ASSIGNMENT: Shown below are entries with pictures; the line with "Modeller: Behind in" through the line with "Edits to His16" is the span to retype exactly, and the pictures stay out.

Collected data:
"""
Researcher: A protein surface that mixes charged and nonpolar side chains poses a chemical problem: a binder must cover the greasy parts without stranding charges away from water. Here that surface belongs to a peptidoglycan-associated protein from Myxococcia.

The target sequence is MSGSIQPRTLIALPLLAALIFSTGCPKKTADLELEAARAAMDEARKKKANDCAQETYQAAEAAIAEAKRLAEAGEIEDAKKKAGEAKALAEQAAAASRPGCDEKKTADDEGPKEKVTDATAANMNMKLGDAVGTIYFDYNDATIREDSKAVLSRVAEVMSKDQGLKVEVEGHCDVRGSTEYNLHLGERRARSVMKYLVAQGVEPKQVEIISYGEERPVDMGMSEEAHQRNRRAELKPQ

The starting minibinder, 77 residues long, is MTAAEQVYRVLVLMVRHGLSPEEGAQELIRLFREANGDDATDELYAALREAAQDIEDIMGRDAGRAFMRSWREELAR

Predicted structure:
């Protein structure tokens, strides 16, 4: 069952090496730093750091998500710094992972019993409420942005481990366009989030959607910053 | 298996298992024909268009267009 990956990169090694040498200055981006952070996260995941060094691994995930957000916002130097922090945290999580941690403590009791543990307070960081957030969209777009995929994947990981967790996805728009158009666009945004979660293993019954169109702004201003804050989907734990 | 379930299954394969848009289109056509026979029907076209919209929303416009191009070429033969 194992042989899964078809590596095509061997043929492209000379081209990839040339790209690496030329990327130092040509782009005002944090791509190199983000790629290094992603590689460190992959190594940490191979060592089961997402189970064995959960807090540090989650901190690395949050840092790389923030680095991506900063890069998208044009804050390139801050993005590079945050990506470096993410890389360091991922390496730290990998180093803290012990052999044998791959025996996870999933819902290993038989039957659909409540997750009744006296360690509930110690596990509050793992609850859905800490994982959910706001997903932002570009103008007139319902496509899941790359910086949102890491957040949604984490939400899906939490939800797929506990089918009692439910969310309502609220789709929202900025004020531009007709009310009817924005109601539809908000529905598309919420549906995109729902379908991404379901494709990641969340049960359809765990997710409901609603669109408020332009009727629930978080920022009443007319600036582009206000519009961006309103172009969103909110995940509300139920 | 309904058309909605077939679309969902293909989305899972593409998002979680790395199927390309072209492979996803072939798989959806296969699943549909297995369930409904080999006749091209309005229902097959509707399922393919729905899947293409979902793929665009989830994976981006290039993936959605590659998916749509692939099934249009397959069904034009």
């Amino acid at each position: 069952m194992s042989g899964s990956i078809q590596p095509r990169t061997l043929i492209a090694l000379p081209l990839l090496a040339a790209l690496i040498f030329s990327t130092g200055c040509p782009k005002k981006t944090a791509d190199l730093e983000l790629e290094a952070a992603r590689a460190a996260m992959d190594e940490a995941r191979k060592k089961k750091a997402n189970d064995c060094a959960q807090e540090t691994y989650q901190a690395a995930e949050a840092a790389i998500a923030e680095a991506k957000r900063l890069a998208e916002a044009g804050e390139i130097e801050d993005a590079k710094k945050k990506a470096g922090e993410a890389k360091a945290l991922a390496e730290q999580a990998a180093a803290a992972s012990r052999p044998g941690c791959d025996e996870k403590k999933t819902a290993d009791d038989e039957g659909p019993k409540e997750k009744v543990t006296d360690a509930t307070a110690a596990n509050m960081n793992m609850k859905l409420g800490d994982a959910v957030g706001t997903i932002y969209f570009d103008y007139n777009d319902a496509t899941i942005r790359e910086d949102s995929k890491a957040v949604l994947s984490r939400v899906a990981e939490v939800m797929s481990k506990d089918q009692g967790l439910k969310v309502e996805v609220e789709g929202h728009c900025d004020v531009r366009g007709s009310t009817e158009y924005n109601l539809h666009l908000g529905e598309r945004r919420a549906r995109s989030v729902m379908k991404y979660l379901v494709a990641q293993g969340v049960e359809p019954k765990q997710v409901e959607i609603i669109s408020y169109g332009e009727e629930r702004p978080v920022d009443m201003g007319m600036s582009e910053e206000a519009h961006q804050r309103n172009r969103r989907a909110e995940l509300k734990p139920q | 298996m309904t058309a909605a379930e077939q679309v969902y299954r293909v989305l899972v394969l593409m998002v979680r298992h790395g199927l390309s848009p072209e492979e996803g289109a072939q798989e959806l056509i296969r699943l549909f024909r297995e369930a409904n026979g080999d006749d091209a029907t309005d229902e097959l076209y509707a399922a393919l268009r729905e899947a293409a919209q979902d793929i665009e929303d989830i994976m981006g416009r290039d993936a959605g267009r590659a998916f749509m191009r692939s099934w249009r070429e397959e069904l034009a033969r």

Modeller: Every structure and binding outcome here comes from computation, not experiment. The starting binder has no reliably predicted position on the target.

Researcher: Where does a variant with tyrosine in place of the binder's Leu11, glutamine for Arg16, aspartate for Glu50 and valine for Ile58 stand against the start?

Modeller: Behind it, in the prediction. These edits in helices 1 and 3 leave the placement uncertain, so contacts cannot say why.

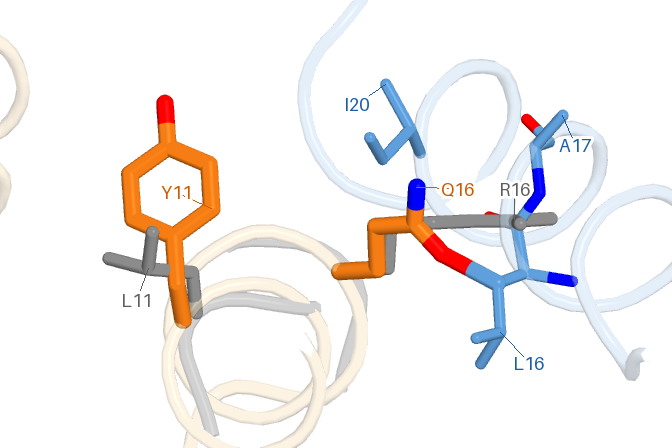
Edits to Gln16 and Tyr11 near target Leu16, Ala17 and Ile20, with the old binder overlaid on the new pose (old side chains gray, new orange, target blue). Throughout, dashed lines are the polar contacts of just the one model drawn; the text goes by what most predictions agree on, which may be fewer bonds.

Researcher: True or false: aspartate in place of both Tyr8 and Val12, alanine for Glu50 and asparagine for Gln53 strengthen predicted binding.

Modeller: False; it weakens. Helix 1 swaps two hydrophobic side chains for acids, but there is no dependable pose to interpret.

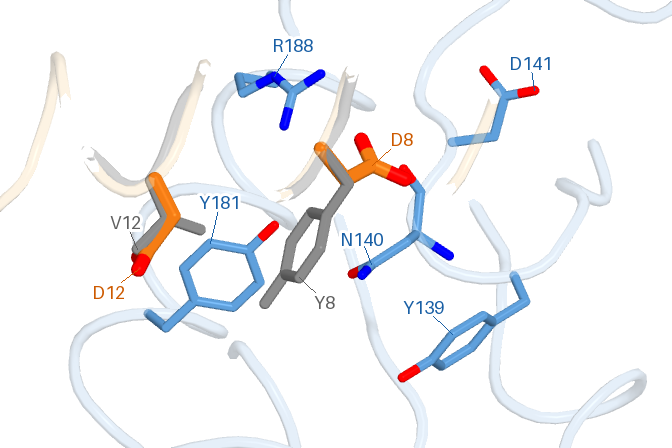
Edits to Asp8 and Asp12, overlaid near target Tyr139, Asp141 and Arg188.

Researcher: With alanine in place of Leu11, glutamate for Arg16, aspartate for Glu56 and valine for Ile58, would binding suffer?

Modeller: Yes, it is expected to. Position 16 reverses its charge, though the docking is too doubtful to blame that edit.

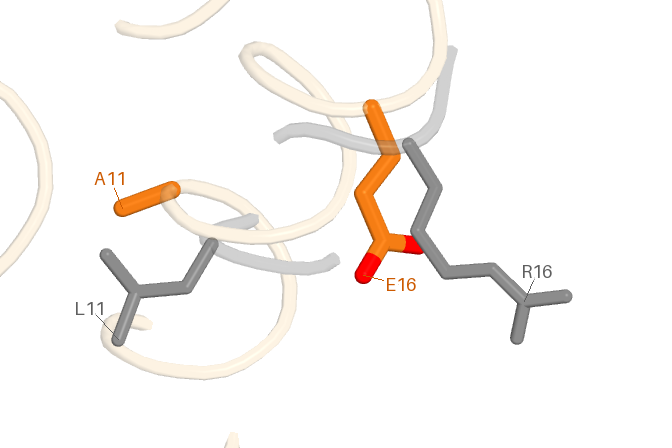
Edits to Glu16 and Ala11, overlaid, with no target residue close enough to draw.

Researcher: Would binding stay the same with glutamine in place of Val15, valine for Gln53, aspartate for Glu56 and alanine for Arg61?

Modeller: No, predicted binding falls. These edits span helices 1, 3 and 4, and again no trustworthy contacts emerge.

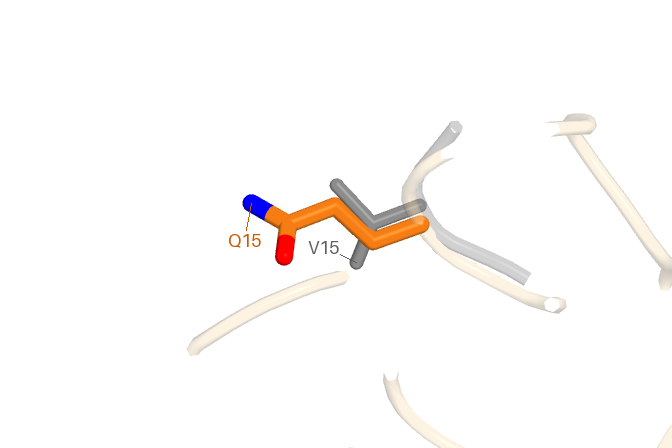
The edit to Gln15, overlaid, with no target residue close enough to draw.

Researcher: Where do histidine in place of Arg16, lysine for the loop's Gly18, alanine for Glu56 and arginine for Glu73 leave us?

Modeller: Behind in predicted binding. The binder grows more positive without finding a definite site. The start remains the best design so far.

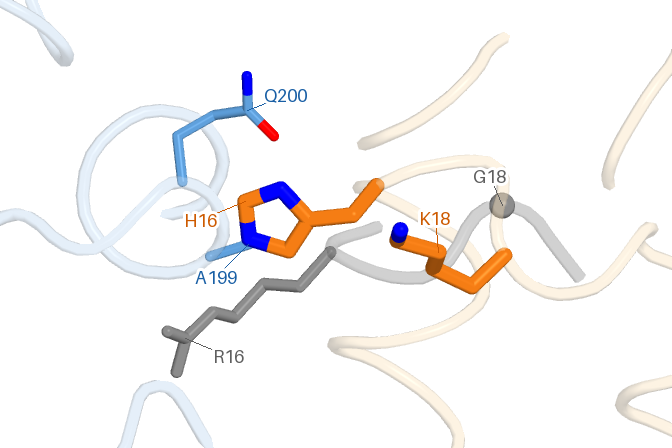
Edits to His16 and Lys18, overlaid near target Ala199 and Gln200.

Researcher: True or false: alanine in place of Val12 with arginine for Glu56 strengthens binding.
"""
EXERCISE RESULT:
Modeller: Behind in predicted binding. The binder grows more positive without finding a definite site. The start remains the best design so far.

Edits to His16 and Lys18, overlaid near target Ala199 and Gln200.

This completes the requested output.